The opinion forwarded by the Economic and Financial Committee (EFC) confirmed the elements contained in the report adopted on 23 June by the Commission (EUROPE 8975), namely: general government deficit of 6.2% of GDP in 2005 and well above 3% until 2007, and a public debate that has increased over recent years (over 60% of GDP in 2003, 61.9% in 2004 with further increases until 2007).
The Commission suggests that the Council should take the decisions needed to compel Portugal to reduce its structural deficit by around 1.5% in 2006, then by 0.75% in 2007 and in 2008. It is recommended that Portugal rigorously apply the correcting measures announced in order to limit the public deficit of 2005 to 6.2% of GDP. To achieve these targets, the Commission recommends that Portuguese authorities: - rapidly implement reforms allowing for budgetary expenditure to be controlled and reduced; - continue budgetary improvements; - and, if necessary, be ready to finalise additional measures to keep to the deadline of 2008 at the very latest.
The Portuguese authorities are invited to sustainably reduce the level of government debt in the country, so that it will come as close as possible to the reference value (60% of GDP). In this context, Portugal should also, the Commission says, evaluate and closely monitor the factors that contribute to a rise in debt levels, such as public investment (in infrastructure).

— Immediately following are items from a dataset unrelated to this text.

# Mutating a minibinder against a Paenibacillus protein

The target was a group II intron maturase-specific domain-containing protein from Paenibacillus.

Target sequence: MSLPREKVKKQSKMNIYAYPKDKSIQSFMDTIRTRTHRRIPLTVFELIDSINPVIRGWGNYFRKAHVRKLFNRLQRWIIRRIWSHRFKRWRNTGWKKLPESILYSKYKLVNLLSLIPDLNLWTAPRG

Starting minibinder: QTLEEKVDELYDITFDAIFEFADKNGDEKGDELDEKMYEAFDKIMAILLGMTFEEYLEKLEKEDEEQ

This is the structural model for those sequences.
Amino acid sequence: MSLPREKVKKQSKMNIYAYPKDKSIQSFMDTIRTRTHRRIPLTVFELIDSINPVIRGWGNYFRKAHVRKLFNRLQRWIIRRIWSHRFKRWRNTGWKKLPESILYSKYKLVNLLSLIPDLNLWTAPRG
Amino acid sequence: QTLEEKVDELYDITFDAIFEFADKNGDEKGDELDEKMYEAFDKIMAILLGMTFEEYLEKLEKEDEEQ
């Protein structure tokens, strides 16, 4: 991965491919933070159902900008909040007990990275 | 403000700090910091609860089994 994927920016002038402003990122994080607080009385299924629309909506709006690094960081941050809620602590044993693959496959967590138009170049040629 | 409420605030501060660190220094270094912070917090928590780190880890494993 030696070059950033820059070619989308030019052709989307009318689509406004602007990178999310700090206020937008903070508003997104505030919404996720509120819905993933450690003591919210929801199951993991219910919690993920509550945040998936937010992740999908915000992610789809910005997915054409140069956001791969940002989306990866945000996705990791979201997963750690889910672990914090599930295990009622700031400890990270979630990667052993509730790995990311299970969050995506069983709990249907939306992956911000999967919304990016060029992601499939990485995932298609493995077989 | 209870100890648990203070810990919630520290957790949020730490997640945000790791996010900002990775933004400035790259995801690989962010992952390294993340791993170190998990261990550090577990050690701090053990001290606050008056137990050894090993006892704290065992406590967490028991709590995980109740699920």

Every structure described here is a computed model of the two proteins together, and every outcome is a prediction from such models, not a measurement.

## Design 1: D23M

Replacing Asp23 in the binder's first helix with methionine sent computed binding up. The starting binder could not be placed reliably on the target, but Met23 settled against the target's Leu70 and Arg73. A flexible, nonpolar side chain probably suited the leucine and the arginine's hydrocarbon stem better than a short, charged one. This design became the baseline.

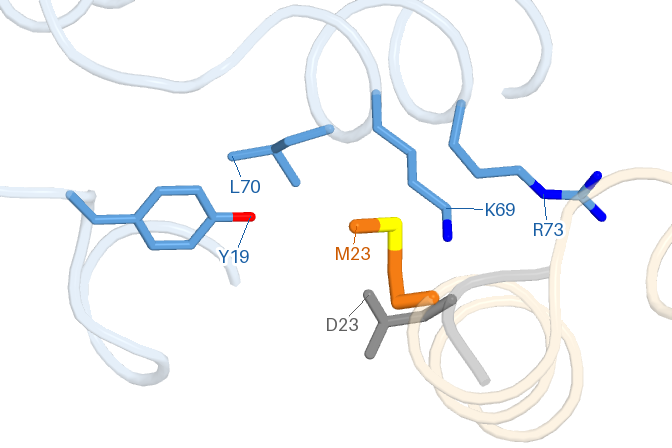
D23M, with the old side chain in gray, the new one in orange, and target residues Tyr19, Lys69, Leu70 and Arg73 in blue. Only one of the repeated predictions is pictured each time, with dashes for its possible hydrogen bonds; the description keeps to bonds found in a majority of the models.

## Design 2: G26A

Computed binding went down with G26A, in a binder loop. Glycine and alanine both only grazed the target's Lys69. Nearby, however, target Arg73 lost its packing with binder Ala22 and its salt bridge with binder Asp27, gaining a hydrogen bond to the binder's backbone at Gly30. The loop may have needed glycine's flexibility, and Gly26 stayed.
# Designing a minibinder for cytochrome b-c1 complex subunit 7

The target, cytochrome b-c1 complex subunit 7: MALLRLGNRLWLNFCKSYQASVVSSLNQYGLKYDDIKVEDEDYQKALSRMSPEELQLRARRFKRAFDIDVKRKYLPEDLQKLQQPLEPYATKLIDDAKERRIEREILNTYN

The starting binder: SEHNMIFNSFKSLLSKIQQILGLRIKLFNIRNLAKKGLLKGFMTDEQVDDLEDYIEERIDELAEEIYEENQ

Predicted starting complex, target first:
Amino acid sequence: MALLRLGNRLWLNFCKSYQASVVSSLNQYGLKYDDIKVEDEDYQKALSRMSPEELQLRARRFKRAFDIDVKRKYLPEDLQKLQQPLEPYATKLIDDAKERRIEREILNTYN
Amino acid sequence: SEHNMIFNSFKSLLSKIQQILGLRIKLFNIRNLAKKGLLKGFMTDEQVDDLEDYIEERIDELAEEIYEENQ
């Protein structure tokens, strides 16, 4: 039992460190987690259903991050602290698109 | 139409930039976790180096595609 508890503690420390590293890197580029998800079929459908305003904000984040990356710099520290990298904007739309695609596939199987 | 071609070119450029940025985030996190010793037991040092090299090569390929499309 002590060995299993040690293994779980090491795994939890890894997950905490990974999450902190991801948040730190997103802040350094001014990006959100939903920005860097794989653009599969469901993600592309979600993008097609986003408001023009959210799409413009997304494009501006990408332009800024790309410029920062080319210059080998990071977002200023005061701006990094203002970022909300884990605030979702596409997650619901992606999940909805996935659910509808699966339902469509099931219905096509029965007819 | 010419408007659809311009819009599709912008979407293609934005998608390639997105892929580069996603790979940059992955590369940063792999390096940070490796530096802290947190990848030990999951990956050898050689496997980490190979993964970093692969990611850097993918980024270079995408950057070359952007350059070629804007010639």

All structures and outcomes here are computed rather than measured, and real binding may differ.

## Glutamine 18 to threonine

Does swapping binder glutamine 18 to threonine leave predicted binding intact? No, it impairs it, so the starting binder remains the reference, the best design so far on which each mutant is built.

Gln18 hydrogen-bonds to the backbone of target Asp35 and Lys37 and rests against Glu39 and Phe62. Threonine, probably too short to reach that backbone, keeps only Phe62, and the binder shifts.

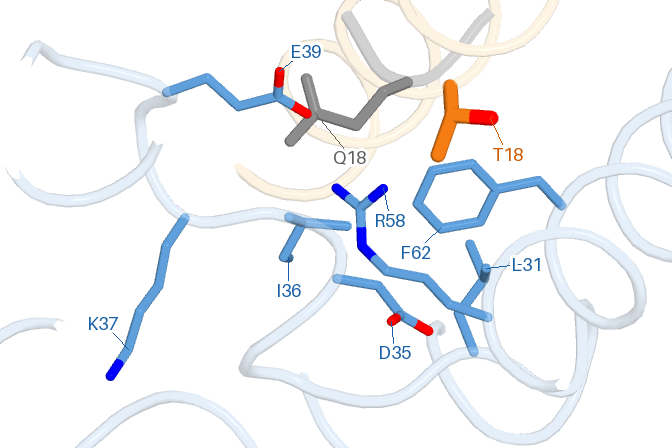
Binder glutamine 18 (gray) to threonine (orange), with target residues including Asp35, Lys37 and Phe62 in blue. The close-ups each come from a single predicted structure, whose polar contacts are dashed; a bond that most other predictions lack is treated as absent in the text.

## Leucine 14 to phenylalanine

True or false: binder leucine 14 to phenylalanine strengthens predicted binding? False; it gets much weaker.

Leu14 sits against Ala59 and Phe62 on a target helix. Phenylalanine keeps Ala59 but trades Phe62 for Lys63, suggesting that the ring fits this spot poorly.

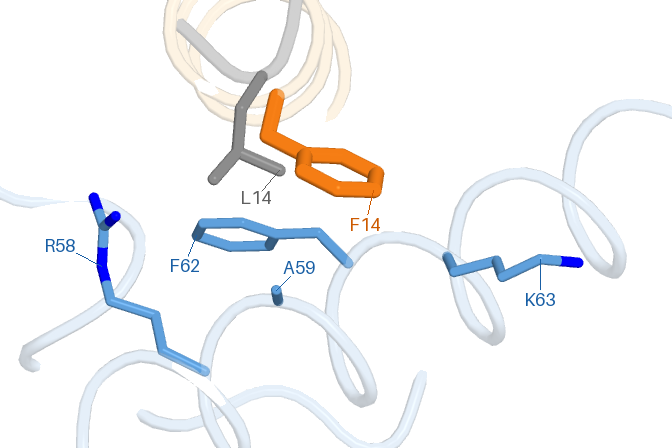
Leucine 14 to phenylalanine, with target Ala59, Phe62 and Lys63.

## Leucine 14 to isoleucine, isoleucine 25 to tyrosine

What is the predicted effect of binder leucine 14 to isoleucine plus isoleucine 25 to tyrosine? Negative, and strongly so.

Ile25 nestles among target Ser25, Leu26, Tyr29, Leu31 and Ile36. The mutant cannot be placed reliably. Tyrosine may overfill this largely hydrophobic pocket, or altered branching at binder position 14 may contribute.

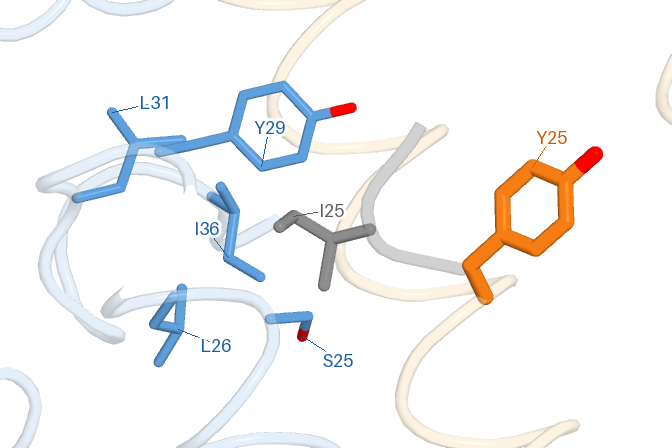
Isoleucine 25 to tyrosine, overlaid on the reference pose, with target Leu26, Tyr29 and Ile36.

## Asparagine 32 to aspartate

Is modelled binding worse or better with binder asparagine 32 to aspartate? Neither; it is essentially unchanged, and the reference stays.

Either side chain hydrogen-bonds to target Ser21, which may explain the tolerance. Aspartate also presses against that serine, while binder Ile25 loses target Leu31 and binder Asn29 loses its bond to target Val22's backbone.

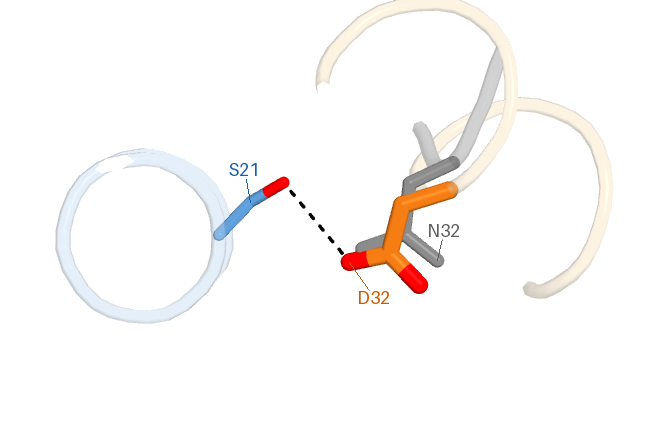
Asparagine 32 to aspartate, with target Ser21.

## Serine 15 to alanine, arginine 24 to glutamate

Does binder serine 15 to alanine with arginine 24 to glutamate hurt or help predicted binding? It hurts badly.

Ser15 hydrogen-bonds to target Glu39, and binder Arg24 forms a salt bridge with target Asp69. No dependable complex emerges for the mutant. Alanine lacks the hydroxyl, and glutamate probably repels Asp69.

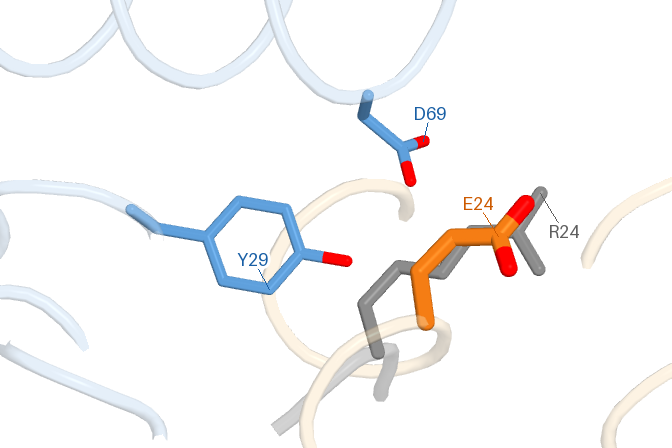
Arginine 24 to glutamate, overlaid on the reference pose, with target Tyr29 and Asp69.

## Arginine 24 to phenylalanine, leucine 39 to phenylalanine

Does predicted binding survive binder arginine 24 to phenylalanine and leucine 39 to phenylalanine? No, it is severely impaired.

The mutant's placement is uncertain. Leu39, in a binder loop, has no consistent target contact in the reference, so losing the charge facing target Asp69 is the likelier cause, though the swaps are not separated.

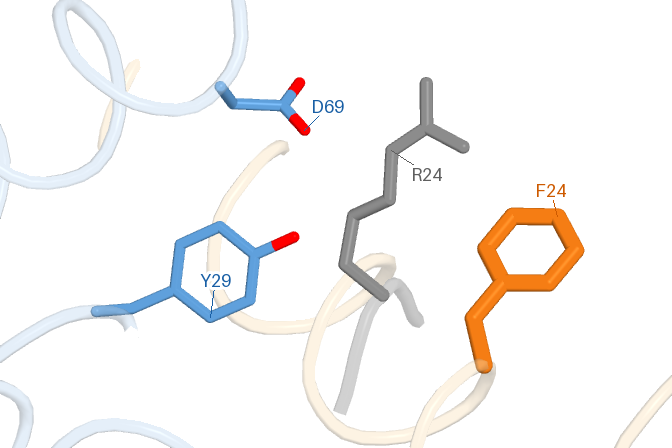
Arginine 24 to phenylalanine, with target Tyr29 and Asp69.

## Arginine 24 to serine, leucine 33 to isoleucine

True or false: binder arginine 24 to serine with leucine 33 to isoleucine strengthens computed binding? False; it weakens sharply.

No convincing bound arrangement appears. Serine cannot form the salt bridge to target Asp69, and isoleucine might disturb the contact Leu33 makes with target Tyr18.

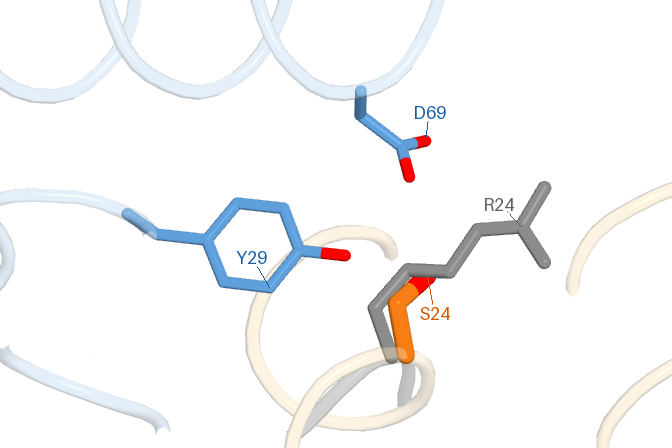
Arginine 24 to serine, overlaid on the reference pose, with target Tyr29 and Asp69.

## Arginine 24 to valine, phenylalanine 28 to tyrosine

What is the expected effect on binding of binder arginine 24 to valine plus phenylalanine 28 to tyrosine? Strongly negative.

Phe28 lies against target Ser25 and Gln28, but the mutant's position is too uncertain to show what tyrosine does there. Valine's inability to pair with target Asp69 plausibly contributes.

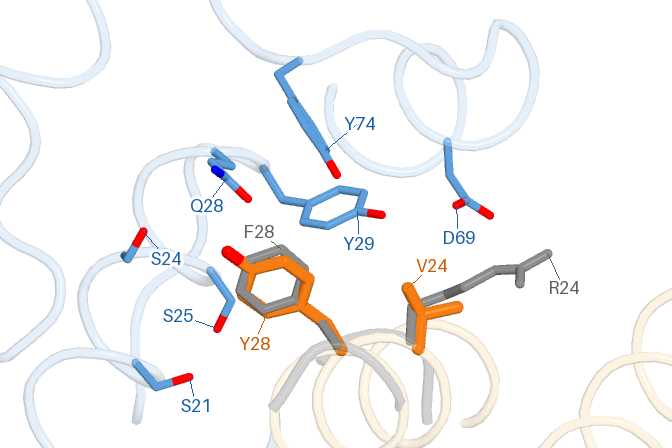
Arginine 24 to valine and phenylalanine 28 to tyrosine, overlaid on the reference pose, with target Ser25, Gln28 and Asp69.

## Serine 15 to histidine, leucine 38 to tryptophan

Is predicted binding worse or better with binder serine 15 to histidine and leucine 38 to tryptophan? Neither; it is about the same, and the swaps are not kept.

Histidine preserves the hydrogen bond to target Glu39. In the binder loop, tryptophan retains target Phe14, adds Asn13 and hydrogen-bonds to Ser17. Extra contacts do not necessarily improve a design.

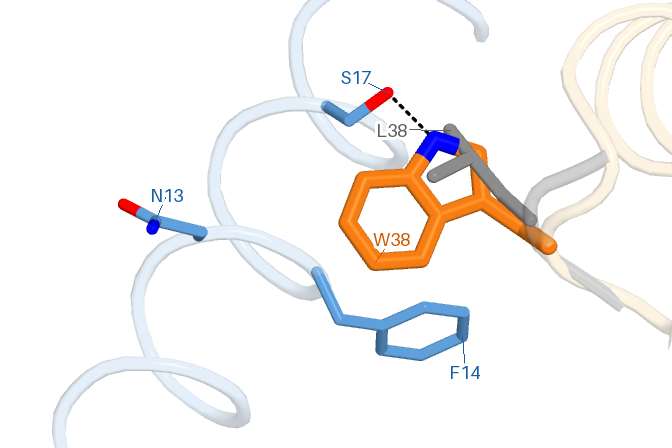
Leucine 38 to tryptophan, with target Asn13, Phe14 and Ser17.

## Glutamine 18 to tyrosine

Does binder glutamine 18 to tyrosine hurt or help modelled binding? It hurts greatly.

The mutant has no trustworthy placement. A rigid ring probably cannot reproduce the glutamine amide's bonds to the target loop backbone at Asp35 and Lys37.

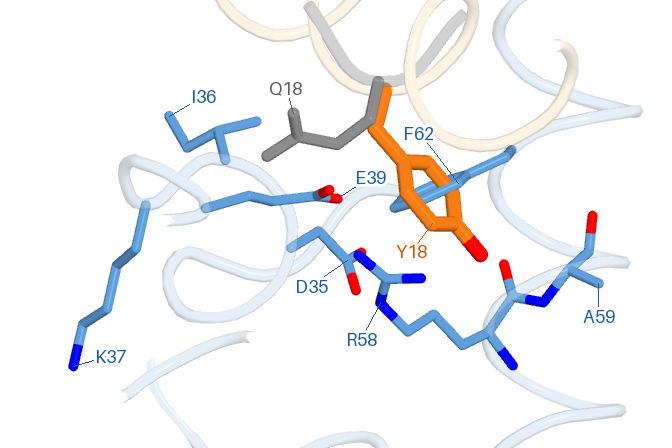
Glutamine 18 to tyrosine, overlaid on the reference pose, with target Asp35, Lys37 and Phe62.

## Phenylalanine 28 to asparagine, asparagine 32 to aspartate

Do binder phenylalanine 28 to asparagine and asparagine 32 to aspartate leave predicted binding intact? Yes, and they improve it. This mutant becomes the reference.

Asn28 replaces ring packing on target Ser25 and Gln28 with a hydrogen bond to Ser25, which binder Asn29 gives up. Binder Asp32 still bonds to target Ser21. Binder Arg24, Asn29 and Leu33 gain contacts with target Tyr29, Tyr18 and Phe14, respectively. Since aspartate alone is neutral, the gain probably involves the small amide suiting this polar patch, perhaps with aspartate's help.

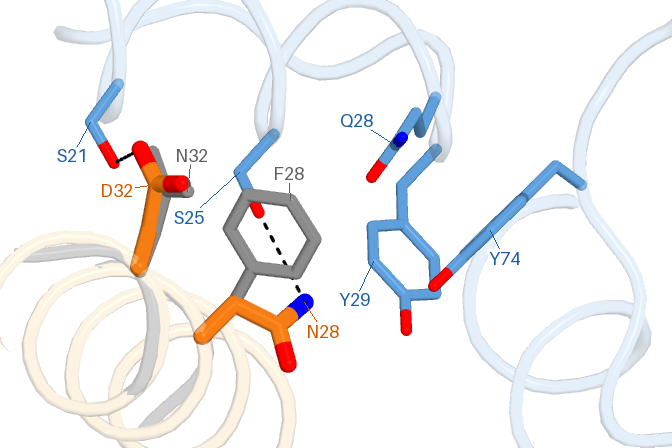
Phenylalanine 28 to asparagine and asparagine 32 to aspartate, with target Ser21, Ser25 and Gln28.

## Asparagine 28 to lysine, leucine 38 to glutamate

Finally, Portugal is invited to keep improving the collection and processing of general government data and to pursue budgetary consolidation at a rapid pace in the years after 2008 to attain a budgetary position of close-to-balance or in surplus.
In line with Article 104, paragraphs 6 and 7 respectively, the Commission therefore recommends that the Council reach the conclusion that excessive deficit does exist in Portugal, and that it formulate recommendations inviting the country to take measures necessary to remedy the situation by 2008 at the latest.
As for Italy (EUROPE 8980) and according to the new procedures of the Stability Pact, the Commission took account within the time allowed of the importance of the adjustment requested and of the low economic growth this year, as well as the early diagnosis of deficit, said Amelia Torres, spokesperson for European Economic and Monetary Affairs Commissioner Joaquin Almunia.